結果顯示，於高空(n=20)、低空(n=10)和地面(n=21)的灰塵樣品中，總PFAAs平均濃度分別為380.9±337.3、367.9±130.5和171.1±111.8 μg/kg dust dw，而於測定的6種PFAAs中皆以PFOS的濃度與檢出頻率最高，PFOS的平均濃度分別為251.6±190.5、286.6±133.5和53.7±57.0 μg/kg dust dw。包含上述51個灰塵樣品，以及另外於與教室空調濾網位置相近的吊扇採集的4個灰塵樣品，總PFAAs和PFOS之Pearson相關係數為0.845，顯示PFOS為檢測的PFAAs中的主要物種，當資源有限時可藉由分析PFOS之濃度辦別灰塵中受PFAAs之污染程度。而由平均值亦可發現高空與低空的灰塵濃度相似，皆可用於表示懸浮的PFAAs污染情形與對於成年人的暴露情況，其中依高空灰塵中各PFAAs的平均濃度計算，對體重約60 kg以上的成人而言，不論每日灰塵攝入量在一般暴露或高暴露的情況下，若每日於實驗室或辦公室活動8小時，通過灰塵對PFAAs攝取率皆低於0.05 ng/kg b.w./day，危險商數皆遠低於1，顯示若單透過灰塵攝取PFAAs對成人的不具危害。而由4種不同類型空間中發現選定的6種PFAAs平均濃度多以實驗室最高而教室最低，於高空總濃度分別為761.8± 421.1和113.9±36.2 μg/kg dust dw，但並非6種PFAAs平均濃度皆有此趨勢，濃度分佈情形主要仍與空間內的活動類型和頻率有關。

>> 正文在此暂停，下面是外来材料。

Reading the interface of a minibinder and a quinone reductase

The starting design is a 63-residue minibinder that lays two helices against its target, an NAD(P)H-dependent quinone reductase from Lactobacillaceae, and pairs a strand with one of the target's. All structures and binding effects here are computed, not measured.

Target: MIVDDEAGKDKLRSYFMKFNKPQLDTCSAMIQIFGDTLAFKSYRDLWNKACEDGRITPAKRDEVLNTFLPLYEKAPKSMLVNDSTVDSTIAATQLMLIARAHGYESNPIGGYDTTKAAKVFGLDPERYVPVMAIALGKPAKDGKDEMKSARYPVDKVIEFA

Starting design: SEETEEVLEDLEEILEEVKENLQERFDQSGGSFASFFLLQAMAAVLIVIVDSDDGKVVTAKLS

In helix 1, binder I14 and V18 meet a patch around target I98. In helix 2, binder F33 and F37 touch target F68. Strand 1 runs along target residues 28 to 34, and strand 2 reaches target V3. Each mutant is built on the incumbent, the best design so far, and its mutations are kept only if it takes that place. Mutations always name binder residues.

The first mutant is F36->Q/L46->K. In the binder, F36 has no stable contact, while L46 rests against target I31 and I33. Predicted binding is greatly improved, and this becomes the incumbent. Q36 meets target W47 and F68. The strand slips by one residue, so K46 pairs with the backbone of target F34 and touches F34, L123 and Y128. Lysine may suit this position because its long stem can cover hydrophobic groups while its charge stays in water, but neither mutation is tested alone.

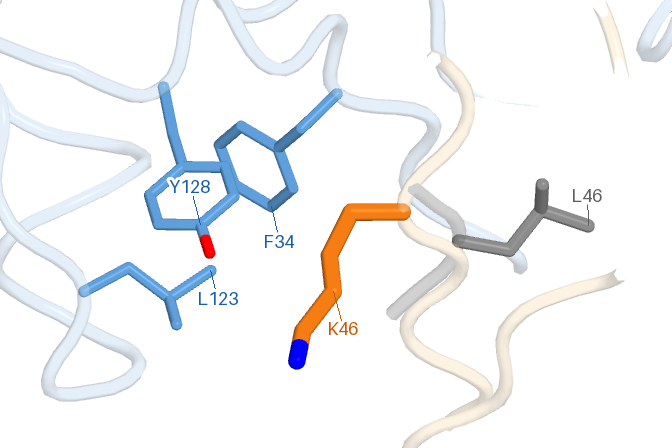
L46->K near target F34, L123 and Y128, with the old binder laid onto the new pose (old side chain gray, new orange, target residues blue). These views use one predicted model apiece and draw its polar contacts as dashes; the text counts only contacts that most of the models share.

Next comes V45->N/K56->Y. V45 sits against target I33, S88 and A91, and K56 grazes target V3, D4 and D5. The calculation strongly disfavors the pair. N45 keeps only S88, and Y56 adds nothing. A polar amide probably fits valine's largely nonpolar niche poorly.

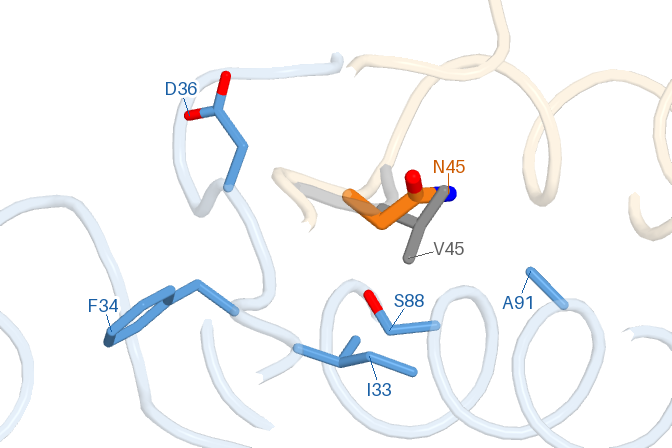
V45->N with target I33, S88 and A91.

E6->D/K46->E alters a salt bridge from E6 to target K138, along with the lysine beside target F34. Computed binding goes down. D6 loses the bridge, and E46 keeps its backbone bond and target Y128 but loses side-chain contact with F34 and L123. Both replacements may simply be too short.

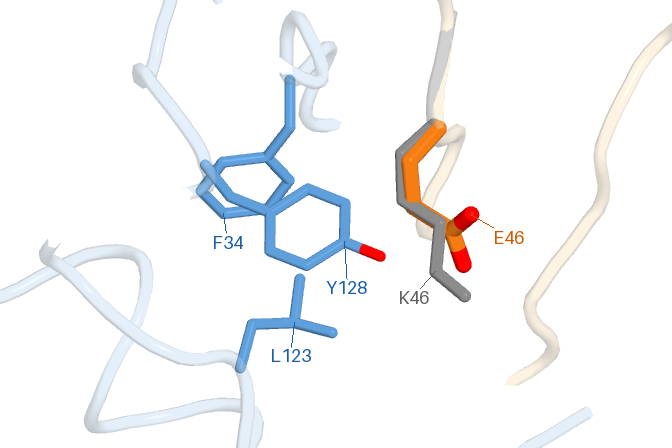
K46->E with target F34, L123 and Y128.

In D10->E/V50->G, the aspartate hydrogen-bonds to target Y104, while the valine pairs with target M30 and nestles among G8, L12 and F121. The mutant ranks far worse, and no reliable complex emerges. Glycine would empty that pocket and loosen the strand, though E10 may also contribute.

另外，灰塵中累積的總PFAAs濃度與含水率僅於高空和低空灰塵中具有高度正相關，相關係數分別為0.760和0.713，於地面灰塵中則不相關；與總有機碳含量則僅在高空灰塵發現呈中度負相關，相關係數為-0.457，於低空和地面則不具相關性。而PFAAs與金屬元素之間，於高空灰塵中與鈹、鋇、鉻、錳和鋅呈高度正相關(r=0.749、0.778、0.782、0.728和0.710)，與鈉、鉀、鐵和鋁呈中度正相關(r=0.621、0.679、0.628和0.688)，與鎂、鈣、鍶、鎳、銅則不相關；於低空灰塵中，則與前述14種元素皆不相關；於地面則與鎳呈高度正相關(r=0.709)，與鈹、鈣、鉻、鋅、銅和鋁呈中度正相關(r=0.625、0.563、0.657、0.411、0.445和0.420)，與其他7種元素則皆不相關。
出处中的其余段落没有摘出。